■ AIM OF THE EXERCISE
Restate word for word the lines of the records below, starting at the line that contains "Leu48→Phe with target Tyr133." and ending at the line that contains "Round 7. The", with both of those lines included and nothing else.

■ RECORDS FOR THE TASK
***

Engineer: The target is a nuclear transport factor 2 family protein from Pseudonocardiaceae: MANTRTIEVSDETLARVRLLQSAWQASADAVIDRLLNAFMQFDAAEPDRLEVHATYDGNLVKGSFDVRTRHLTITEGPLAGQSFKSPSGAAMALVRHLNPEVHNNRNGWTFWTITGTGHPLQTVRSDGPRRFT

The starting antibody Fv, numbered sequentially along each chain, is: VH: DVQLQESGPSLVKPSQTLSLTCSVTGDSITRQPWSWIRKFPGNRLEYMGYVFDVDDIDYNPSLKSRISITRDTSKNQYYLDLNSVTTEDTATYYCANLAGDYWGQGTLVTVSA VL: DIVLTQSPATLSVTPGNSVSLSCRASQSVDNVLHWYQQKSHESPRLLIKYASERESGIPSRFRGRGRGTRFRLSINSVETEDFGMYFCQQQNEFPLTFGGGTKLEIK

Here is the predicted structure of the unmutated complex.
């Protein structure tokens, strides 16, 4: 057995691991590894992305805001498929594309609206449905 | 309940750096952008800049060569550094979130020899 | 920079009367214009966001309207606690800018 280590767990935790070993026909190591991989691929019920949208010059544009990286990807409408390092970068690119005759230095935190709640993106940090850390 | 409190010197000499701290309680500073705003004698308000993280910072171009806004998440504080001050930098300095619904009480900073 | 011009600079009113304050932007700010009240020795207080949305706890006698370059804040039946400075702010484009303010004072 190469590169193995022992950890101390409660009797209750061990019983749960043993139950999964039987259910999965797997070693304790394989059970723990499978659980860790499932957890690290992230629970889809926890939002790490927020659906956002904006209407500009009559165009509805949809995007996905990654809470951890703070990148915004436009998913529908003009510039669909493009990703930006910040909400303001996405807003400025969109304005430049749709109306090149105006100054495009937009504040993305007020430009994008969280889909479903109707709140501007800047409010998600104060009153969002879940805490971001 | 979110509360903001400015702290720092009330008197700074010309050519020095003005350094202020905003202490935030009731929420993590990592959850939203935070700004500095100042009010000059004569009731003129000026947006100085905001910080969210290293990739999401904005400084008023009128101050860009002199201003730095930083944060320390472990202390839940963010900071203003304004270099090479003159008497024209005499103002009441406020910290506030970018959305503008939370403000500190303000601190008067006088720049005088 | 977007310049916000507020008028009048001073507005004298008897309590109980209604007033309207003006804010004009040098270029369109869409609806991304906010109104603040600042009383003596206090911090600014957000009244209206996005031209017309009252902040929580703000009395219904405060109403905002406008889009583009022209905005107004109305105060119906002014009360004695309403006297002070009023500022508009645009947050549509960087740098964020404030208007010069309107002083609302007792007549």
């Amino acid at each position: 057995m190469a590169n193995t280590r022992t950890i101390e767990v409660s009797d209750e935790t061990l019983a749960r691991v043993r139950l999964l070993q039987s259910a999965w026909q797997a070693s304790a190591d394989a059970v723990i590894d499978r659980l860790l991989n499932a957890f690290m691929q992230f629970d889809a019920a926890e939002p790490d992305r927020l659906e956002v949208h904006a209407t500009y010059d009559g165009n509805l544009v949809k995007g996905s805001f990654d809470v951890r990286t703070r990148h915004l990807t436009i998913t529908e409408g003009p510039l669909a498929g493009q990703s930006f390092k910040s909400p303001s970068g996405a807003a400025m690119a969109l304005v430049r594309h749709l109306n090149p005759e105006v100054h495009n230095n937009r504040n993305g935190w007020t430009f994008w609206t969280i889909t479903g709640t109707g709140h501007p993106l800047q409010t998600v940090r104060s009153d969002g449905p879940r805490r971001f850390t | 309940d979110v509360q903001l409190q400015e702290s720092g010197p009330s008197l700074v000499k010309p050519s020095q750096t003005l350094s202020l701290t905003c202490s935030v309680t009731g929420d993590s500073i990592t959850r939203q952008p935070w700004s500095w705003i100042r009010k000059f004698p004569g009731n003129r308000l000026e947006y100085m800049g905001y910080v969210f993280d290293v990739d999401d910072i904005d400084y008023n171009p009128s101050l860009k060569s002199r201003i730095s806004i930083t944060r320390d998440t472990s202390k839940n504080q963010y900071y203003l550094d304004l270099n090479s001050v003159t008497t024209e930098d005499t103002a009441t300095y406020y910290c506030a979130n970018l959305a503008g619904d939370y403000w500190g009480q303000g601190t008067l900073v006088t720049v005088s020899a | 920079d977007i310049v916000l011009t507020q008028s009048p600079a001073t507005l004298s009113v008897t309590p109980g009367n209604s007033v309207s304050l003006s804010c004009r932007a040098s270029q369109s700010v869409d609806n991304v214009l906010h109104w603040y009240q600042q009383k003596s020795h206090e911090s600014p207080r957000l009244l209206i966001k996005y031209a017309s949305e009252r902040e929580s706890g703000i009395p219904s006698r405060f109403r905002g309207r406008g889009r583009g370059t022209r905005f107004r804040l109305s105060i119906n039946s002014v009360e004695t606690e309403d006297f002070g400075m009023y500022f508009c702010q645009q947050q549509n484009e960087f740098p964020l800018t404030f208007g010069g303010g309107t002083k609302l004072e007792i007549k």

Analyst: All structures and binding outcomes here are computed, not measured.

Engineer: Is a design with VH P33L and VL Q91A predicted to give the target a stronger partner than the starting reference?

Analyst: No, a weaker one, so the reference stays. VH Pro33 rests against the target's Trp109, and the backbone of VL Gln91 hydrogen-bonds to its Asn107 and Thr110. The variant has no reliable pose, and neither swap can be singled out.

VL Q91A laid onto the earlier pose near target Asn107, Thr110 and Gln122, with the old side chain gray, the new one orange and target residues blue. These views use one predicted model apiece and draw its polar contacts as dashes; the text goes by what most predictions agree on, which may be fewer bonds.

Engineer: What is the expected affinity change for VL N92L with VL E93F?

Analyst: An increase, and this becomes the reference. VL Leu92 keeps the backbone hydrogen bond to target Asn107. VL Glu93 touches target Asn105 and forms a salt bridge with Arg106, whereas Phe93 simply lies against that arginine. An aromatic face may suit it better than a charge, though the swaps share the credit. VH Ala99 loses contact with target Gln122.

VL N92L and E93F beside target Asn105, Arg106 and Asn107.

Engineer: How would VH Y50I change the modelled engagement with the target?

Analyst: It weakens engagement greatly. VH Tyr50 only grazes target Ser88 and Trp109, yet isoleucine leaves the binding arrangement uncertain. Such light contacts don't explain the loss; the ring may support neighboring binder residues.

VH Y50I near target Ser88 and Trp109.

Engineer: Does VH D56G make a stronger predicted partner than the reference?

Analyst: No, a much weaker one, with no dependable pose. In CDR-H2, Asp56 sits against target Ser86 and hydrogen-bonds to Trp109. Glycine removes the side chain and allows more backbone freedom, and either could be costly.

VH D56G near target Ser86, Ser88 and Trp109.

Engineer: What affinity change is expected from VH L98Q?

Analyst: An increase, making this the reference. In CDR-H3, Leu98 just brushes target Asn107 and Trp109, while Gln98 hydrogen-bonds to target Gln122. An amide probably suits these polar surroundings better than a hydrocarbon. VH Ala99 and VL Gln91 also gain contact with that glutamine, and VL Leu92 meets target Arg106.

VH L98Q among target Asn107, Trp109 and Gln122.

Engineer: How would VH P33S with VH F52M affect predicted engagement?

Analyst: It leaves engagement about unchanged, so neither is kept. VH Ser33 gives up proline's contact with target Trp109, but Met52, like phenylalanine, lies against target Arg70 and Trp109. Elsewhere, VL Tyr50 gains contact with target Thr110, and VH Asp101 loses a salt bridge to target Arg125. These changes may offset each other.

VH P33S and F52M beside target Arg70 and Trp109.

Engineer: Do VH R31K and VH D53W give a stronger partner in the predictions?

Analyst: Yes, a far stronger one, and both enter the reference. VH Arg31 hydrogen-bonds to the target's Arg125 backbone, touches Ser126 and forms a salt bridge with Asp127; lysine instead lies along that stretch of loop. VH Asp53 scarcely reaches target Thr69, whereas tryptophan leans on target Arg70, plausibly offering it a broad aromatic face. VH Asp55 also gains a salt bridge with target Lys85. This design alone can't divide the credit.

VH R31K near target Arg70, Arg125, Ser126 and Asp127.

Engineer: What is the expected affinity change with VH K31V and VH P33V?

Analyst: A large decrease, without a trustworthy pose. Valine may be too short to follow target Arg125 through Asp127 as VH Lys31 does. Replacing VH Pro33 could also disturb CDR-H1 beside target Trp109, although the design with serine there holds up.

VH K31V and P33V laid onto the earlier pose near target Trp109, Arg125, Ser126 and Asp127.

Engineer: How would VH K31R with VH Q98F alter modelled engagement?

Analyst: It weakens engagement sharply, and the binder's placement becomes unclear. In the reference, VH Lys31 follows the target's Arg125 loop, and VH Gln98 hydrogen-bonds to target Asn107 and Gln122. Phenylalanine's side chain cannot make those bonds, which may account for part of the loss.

***

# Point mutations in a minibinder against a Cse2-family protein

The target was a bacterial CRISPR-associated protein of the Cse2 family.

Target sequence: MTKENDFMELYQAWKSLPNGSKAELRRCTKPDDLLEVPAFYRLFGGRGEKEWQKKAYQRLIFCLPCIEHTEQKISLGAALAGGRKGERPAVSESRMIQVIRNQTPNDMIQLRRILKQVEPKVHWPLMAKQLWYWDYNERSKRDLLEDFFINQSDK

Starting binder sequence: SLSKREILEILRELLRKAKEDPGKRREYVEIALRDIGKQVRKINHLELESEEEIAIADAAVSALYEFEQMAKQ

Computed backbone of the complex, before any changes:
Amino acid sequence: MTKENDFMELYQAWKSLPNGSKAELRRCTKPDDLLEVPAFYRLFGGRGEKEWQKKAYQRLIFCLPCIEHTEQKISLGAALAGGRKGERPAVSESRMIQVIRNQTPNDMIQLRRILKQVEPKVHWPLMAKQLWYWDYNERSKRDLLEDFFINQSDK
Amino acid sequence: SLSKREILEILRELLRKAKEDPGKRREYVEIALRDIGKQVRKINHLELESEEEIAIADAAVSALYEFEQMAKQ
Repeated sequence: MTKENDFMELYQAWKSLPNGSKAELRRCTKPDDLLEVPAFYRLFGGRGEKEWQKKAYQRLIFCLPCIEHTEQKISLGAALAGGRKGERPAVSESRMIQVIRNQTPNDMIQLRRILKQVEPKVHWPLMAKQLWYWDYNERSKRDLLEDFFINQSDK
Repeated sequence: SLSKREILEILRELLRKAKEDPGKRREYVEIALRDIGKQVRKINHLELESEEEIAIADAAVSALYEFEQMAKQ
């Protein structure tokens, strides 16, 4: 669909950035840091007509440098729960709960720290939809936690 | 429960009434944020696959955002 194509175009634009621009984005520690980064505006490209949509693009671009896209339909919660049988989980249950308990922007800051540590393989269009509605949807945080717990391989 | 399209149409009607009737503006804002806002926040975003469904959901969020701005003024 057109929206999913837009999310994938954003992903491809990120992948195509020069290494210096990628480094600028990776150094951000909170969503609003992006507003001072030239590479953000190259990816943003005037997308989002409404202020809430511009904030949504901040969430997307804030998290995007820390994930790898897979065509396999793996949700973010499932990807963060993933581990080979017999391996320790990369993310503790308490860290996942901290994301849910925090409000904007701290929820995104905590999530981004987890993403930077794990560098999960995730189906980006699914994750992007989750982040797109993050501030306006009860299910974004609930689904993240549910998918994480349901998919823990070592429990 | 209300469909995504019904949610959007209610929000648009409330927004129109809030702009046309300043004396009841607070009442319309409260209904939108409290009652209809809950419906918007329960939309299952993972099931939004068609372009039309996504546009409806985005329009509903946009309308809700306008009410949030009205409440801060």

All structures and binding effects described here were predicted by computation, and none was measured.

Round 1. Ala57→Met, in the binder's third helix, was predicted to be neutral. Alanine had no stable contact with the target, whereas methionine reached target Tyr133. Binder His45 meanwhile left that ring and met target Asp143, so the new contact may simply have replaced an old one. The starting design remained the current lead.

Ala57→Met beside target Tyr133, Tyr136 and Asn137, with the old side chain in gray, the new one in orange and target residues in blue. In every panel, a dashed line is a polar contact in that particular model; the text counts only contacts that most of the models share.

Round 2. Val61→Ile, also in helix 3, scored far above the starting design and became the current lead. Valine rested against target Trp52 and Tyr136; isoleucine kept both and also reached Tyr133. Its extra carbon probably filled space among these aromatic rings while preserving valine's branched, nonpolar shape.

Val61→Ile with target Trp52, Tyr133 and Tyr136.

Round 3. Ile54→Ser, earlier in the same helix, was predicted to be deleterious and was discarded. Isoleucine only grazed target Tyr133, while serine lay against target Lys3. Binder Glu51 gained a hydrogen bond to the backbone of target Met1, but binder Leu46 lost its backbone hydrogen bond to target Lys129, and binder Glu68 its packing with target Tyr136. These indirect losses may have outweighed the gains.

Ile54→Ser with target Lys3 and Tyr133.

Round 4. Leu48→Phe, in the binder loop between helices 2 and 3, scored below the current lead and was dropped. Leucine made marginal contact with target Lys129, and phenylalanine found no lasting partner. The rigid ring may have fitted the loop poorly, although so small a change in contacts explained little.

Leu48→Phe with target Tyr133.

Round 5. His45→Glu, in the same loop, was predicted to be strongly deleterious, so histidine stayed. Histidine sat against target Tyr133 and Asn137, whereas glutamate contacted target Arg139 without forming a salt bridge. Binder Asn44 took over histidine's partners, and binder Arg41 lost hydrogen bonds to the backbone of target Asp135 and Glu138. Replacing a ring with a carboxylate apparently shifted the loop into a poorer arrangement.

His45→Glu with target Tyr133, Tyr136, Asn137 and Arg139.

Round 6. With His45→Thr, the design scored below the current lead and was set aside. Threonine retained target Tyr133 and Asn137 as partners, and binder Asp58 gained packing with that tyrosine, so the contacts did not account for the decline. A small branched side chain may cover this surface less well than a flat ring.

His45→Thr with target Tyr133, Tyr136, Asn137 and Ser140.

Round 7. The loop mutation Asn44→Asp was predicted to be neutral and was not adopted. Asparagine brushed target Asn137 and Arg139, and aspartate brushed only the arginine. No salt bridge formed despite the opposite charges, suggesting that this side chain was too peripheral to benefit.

***

■ TASK SOLUTION
Leu48→Phe with target Tyr133.

Round 5. His45→Glu, in the same loop, was predicted to be strongly deleterious, so histidine stayed. Histidine sat against target Tyr133 and Asn137, whereas glutamate contacted target Arg139 without forming a salt bridge. Binder Asn44 took over histidine's partners, and binder Arg41 lost hydrogen bonds to the backbone of target Asp135 and Glu138. Replacing a ring with a carboxylate apparently shifted the loop into a poorer arrangement.

His45→Glu with target Tyr133, Tyr136, Asn137 and Arg139.

Round 6. With His45→Thr, the design scored below the current lead and was set aside. Threonine retained target Tyr133 and Asn137 as partners, and binder Asp58 gained packing with that tyrosine, so the contacts did not account for the decline. A small branched side chain may cover this surface less well than a flat ring.

His45→Thr with target Tyr133, Tyr136, Asn137 and Ser140.

Round 7. The loop mutation Asn44→Asp was predicted to be neutral and was not adopted. Asparagine brushed target Asn137 and Arg139, and aspartate brushed only the arginine. No salt bridge formed despite the opposite charges, suggesting that this side chain was too peripheral to benefit.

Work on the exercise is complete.